I'm sure I'm not the only one here who shares the same ideology that I am about to say on here.

For starters I grew up in the special education system in the United States. With that, I learned early on I am not an equal through the eyes of society. Recently I started to accomplish some things in photography and now when I say I have autism the first reaction is "no you don't". They would have not said that 10 years ago which shows your disabled by societies eyes till you have a value which means they see people with disabilities as stupid and incapable.

Growing up the way people talked to us (when your in special ed) was bad enough, you know when they go into "child mode" when your 18 years old that they see you as stupid, ret*d, and worthless to society even though they will never admit it. With that also comes a life long experience of being told your different and not equal whether it be directly to indirectly (actions speak louder than words). I remember the moment I was diagnosed. My parents came out of the Dr. office crying and then my freedoms started to disappear at home.

School changed. I got on a short bus and went to class everyday. I could tell you about the teacher who touched a female classmate in middle school as I walked in on her being touched almost naked by the teacher in the special ed bathroom that was connected or the way she mentally manipulated me to hate myself in great detail but I feel that is not appropriate for this post. Just all I can say is after 12 years of that you start to see yourself as worthless.

After high school graduation I learned that many of my friends do not have rights as they gave up they're guardianship when they were tricked into it as my friend learned when he tried to walk to a bar on his 21'st bday to have a beer and was stopped and arrested by the police as the group home did not want him to enjoy a beer on his birthday (he's not a drunk, barely even drinks), or the way that people with disabilities are controlled well into they're 30's and beyond because the system thinks they know better than we do at how were supposed to live. Then there is the fact that we can get paid below minimum wage in this country, or the fact that parents are murdering their children and getting away with it in court as they are seen as the victims because an autistic child was such a burden to the parents.
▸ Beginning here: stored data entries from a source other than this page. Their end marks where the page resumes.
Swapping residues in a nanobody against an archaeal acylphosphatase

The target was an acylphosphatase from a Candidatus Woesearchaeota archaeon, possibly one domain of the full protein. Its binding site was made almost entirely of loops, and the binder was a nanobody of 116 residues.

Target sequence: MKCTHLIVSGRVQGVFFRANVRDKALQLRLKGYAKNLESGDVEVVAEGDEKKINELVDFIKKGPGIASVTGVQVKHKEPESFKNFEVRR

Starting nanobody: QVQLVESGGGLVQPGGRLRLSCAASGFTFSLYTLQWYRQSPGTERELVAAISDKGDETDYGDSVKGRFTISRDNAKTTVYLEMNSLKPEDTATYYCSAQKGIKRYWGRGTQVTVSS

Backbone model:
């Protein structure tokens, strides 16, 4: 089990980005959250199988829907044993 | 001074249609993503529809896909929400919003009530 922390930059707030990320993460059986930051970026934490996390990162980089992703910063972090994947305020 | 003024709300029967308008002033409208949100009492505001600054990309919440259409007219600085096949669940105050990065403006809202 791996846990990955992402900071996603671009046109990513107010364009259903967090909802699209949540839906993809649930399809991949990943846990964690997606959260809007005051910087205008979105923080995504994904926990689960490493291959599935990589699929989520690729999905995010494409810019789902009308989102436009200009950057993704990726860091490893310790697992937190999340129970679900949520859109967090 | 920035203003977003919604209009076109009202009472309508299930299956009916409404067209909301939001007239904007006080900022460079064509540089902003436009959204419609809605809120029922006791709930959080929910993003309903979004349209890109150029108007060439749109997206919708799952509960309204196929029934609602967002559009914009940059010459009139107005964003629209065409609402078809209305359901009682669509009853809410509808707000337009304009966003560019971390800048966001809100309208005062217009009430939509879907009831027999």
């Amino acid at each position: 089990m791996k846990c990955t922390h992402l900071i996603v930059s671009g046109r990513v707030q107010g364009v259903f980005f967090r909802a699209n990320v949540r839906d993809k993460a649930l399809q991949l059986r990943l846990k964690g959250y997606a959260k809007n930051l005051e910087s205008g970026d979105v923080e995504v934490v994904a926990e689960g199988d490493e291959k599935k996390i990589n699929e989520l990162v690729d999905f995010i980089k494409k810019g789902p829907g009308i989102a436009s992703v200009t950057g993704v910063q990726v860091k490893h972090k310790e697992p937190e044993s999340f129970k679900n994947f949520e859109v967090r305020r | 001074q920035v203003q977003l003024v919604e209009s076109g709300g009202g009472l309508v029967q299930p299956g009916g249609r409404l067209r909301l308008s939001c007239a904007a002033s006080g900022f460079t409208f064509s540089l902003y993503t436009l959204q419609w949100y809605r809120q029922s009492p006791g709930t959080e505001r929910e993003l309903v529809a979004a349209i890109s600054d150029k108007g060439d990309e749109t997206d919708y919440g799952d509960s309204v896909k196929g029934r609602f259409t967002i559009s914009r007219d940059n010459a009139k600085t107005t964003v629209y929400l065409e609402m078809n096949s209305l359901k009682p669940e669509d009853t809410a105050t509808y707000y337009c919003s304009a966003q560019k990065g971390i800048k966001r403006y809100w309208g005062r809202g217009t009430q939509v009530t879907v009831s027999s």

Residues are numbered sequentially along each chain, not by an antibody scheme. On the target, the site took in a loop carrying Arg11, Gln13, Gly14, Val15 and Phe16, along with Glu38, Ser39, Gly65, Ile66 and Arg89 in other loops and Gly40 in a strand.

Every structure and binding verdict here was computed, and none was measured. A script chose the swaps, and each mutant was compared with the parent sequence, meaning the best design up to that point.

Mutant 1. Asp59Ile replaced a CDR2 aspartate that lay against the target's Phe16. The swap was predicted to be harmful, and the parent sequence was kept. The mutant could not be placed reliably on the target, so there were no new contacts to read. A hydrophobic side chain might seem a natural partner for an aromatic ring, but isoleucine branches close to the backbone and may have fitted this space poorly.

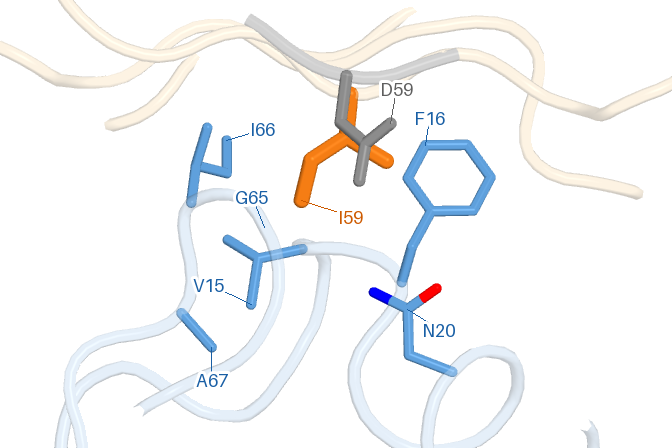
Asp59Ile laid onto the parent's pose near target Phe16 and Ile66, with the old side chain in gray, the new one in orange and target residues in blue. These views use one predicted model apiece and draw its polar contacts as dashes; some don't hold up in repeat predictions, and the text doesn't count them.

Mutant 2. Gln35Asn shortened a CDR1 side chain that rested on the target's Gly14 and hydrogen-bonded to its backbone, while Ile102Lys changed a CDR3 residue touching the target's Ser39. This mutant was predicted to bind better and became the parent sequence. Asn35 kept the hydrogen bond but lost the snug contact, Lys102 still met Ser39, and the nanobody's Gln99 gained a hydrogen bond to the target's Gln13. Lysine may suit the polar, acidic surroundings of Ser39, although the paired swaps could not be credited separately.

There is a ton of these examples and I would end up typing in a book if I brought them up. But what this all adds up to is that over time these ideas set into our minds. It then makes us never attempt to chase our dreams, have the same ability to go through an interview with confidence (after being beaten down for years), or how to stand up for ourselves and fight for our rights, among many other examples like driving and such. This is something that is an epidemic in our community and nobody is talking about it.

This needs to be on the minds of every disabled person in the country, not just us autistics and we need a movement for our people because until we get empowered and take control of our community and the organizations that are supposed to be representing us then nothing will ever get accomplished. We also need to realize that we have been wronged by society and that we cannot stand for that anymore. This is something we need to change I feel!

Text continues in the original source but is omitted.